50g gluten-free oats, blitzed in the food processor to make a flour (or use Merry Mill gluten-free oat flour from good health stores like the Hopsack in Dublin 6)
4 eggs, organic if possible
Pinch of salt
1/2 tsp Ceylon cinnamon powder
1/2 tsp vanilla powder or extract (avoid “essence” – it contains gluten)
10 drops pure stevia (optional) – I like “sweet drops of stevia” form health stores
150ml (10 tbs) natural full-fat yogurt, Greek yogurt or thickened kefir (strain home-made kefir through a sieve lined with muslin/kitchen paper and use the thick stuff that remains)
Optional: 1/2 tsp gluten-free baking powder (makes a fluffier, higher pancake, more like a drop scone)
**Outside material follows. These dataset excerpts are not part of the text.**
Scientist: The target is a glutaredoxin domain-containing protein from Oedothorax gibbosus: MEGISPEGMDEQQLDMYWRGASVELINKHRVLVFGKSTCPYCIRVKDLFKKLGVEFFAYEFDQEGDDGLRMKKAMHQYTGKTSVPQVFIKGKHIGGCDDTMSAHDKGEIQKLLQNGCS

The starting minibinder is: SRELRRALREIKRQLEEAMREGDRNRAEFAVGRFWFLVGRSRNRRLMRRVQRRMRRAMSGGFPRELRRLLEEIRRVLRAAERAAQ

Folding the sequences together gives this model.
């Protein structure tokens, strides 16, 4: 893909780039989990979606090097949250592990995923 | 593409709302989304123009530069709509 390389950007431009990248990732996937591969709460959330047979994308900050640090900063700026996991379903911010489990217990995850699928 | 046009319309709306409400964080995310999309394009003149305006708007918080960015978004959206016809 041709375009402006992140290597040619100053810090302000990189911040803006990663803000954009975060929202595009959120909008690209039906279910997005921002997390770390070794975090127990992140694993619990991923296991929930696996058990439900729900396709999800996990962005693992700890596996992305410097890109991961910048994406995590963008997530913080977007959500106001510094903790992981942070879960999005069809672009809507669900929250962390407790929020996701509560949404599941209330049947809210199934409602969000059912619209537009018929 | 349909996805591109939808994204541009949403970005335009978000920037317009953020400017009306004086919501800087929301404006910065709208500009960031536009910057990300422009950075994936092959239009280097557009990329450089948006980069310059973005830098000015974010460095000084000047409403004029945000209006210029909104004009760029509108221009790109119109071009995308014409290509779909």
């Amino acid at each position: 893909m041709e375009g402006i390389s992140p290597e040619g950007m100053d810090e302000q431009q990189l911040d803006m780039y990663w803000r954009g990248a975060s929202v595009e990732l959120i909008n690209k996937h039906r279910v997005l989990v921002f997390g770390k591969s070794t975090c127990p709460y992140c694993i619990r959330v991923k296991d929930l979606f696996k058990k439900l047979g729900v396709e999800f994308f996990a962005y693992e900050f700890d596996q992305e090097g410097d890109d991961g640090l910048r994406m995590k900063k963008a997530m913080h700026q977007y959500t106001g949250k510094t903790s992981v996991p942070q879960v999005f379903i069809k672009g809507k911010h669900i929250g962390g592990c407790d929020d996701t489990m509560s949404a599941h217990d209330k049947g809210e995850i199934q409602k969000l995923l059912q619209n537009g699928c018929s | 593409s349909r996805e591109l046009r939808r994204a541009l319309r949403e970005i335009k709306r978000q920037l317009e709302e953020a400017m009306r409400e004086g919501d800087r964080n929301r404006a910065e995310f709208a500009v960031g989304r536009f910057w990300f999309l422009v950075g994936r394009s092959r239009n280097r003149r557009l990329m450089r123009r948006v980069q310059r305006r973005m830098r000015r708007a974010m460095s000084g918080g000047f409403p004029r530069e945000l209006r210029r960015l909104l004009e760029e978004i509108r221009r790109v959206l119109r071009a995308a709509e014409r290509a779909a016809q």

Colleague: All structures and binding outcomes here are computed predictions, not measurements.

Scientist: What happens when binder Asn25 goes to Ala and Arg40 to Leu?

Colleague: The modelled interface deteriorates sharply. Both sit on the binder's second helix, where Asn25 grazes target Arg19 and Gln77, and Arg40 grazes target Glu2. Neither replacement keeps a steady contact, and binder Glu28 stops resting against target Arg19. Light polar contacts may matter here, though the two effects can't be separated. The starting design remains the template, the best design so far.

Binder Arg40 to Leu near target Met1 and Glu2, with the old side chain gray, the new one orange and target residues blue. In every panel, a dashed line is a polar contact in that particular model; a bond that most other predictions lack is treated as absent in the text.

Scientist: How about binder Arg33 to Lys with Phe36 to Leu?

  1. Bitz all the ingredients together in a blender (or using a large bowl add the dry ingredients and mix well.   Make a well in the middle of the dry ingredients, add the eggs, mix with a wooden spoon, add the wet ingredients and beat until everything is smooth.
  2. Cook on the pan using extra virgin coconut oil, avocado oil or (a bit less healthy) light olive oil.
  3. Enjoy…

 

Why this is better for you:
Ceylon cinnamon helps balance your blood sugar and prevent diabetes!! Stevia is a more natural sweetener than most others and contains no calories.  Like erythritol and xylitol from health stores, stevia does not raise your blood sugar levels – so this is a friendly recipe for anyone who cares about their health or has blood sugar issues like diabetes.
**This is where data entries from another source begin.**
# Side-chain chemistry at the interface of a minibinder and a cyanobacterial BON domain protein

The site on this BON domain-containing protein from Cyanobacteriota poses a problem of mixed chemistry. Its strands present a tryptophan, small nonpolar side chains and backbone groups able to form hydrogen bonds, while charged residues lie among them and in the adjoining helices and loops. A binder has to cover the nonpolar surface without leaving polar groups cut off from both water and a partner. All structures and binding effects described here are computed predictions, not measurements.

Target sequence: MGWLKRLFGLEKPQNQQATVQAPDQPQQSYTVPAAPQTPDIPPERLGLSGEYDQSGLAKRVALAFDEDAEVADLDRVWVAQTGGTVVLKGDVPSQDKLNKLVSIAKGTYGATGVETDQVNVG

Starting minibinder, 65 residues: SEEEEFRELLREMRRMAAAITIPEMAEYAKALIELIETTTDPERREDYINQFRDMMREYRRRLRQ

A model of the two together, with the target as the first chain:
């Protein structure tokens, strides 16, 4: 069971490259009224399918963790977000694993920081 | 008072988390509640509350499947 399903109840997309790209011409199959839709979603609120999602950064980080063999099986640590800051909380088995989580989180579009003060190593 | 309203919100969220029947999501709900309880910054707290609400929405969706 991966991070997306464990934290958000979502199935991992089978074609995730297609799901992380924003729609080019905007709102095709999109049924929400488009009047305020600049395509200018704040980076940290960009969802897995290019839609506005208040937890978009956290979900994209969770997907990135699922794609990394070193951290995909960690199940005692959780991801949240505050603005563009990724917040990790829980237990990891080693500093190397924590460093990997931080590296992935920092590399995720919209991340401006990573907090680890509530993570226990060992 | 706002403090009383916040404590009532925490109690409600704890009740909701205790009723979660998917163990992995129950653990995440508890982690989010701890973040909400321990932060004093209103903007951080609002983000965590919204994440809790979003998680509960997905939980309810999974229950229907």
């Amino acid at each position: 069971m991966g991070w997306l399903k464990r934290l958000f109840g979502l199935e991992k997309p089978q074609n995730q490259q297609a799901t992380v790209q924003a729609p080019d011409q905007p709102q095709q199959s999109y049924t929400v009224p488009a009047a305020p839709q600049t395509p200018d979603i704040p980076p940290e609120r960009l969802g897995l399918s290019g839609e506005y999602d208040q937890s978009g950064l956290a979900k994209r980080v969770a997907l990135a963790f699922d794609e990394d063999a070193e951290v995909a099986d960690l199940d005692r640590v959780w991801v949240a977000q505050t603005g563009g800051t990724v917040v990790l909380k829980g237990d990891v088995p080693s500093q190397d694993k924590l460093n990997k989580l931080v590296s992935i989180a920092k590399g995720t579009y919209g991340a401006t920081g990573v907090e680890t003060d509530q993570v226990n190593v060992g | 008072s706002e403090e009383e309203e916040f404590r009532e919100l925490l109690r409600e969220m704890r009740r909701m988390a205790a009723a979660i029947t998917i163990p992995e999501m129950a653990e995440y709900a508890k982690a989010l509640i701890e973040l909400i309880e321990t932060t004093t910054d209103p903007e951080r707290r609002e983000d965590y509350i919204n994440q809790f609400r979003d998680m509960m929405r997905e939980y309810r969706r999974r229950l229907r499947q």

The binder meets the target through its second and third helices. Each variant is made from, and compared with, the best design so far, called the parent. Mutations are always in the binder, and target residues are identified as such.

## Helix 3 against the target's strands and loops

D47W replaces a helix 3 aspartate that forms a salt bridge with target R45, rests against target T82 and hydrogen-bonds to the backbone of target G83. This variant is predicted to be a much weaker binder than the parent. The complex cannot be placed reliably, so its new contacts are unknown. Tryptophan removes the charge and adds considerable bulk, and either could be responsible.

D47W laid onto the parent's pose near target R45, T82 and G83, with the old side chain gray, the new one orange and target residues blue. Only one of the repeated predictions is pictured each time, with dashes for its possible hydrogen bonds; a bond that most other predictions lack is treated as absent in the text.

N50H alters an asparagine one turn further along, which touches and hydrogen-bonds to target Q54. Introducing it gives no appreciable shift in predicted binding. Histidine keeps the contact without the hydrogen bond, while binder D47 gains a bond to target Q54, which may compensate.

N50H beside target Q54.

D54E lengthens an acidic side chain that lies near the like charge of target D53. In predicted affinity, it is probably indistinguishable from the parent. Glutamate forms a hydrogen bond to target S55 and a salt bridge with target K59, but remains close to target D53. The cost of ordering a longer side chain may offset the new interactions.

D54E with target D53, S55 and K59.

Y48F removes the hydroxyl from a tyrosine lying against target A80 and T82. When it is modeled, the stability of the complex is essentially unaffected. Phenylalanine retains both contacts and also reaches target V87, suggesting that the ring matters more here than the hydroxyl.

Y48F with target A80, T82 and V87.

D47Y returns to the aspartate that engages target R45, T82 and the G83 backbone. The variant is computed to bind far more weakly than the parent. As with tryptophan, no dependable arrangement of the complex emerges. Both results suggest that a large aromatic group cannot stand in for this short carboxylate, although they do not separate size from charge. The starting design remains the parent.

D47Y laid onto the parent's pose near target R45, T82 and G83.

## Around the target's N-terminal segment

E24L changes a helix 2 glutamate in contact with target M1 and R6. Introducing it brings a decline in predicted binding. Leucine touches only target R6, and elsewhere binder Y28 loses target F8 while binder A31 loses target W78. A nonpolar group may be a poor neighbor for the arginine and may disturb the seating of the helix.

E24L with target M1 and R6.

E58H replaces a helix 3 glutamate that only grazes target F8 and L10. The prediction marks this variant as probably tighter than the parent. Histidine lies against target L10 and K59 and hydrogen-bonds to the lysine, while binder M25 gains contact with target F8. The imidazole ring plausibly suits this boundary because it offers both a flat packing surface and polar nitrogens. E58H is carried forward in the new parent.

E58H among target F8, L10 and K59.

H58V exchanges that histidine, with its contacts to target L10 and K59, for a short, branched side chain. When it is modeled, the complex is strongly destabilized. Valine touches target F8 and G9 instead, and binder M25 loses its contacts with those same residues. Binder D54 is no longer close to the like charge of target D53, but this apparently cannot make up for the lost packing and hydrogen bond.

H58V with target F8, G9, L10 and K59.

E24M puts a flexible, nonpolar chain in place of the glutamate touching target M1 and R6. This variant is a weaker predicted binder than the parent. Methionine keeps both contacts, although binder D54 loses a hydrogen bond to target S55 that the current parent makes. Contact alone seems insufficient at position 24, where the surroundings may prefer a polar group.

Oats are a great source of soluble fibre, which feeds some of your good gut bacteria to help all aspect of your health, mental and physical.  So  much better than wheat because lower in gluten.  Published video evidence now proves that gluten damages your small intestine for at least 3 hours.  This study was done on non-gluten-sensitive people. Yes, that includes all your normal people out there.  Damaging your gut allows undigested food, bacterial cell walls and toxins to spill into your bloodstream. This eventually compromises your health by inflaming either your brain or other parts of you. 
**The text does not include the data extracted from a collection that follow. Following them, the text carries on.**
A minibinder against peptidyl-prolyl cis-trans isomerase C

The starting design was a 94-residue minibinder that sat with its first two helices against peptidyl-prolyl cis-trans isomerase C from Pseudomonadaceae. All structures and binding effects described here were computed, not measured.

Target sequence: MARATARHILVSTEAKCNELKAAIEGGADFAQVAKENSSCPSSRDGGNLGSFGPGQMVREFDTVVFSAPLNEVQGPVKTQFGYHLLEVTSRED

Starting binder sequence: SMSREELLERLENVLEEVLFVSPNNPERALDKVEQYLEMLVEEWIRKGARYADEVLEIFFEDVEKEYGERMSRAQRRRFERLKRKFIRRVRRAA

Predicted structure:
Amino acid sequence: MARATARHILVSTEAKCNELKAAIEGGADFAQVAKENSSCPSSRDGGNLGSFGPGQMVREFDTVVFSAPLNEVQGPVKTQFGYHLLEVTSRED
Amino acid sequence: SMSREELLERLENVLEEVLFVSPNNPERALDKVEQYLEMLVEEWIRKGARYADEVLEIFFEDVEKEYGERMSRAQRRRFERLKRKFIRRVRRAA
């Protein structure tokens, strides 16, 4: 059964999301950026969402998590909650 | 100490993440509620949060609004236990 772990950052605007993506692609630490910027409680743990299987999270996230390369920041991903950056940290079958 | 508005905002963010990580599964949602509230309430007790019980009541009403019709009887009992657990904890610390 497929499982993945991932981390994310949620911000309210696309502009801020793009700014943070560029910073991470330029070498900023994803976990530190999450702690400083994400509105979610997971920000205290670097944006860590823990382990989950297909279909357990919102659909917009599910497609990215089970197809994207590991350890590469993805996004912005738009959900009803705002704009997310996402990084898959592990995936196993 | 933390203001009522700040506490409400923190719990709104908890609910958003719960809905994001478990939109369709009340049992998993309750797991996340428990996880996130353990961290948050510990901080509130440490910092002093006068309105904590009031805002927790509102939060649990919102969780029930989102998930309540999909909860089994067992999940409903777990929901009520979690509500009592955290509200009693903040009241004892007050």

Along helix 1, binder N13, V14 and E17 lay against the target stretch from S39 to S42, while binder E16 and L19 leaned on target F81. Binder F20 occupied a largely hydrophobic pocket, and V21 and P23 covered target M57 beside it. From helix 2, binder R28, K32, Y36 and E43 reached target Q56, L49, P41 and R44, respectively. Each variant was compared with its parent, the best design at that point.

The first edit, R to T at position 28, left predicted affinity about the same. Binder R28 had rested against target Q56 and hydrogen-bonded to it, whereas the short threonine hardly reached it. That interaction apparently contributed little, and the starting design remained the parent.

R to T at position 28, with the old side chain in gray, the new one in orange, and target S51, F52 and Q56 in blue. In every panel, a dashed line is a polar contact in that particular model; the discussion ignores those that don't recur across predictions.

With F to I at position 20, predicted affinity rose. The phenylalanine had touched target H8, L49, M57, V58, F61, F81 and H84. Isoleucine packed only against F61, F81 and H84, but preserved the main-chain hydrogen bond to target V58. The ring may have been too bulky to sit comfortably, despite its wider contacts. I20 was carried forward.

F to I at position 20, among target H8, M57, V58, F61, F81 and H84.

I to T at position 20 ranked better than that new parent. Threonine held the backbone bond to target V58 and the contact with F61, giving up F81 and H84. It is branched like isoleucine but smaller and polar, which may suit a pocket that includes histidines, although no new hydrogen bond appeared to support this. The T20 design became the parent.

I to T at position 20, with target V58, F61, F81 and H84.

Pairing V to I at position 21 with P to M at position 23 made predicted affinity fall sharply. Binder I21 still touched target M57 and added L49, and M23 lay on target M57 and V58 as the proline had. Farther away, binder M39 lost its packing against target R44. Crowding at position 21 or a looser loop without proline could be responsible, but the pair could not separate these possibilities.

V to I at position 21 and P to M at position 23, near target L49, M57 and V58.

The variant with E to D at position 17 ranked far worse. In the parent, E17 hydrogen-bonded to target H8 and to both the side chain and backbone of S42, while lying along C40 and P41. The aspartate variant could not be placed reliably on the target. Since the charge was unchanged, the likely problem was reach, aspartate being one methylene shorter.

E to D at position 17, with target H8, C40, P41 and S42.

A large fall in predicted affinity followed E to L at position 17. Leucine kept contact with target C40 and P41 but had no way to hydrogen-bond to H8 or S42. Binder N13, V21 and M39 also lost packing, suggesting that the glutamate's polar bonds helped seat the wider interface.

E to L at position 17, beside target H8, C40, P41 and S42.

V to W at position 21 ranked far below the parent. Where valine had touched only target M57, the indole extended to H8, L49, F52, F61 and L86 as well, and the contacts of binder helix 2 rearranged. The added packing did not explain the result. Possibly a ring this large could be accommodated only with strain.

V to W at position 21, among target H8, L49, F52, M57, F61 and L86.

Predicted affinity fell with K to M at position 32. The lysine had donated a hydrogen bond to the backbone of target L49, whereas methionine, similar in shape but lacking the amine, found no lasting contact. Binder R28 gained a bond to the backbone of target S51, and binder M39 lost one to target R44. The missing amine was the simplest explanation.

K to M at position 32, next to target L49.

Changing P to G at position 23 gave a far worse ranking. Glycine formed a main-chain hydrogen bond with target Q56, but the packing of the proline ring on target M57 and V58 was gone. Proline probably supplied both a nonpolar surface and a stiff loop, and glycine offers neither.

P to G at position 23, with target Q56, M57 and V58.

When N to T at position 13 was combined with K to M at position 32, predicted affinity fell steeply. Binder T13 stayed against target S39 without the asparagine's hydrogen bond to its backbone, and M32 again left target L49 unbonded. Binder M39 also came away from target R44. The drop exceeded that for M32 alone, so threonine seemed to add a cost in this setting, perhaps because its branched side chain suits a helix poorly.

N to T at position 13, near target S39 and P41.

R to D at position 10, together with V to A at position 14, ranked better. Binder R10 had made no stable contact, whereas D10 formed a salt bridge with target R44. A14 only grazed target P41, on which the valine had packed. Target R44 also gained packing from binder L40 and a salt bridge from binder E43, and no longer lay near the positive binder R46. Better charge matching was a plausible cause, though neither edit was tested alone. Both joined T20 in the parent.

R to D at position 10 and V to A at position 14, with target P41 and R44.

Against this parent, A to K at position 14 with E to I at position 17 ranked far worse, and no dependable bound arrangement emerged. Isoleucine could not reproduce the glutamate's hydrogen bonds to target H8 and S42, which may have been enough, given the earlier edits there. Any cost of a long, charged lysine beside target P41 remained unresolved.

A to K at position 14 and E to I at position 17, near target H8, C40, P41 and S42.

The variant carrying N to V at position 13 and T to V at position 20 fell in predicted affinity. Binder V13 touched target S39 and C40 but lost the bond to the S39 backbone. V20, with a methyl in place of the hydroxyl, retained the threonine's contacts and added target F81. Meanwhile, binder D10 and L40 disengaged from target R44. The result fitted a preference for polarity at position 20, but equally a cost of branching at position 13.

Eggs are a high quality source of protein and (if they are organic) omega 3 fatty acids and phospholipids which our brains and cell membranes need for every function of our body.  Please don’t be afraid of eggs (unless you are sensitive or allergic).  Eggs do not give you heart disease.  The 1950’s study showing eggs cause heart disease was carried out on rabbits.  Rabbits are vegan!  Unlike us, they can’t cope with animal protein.  The real culprit with heart disease is a high grain carbohydrate diets, inflammation and lack of beneficial fats, quality protein and vegetables, herbs and spices.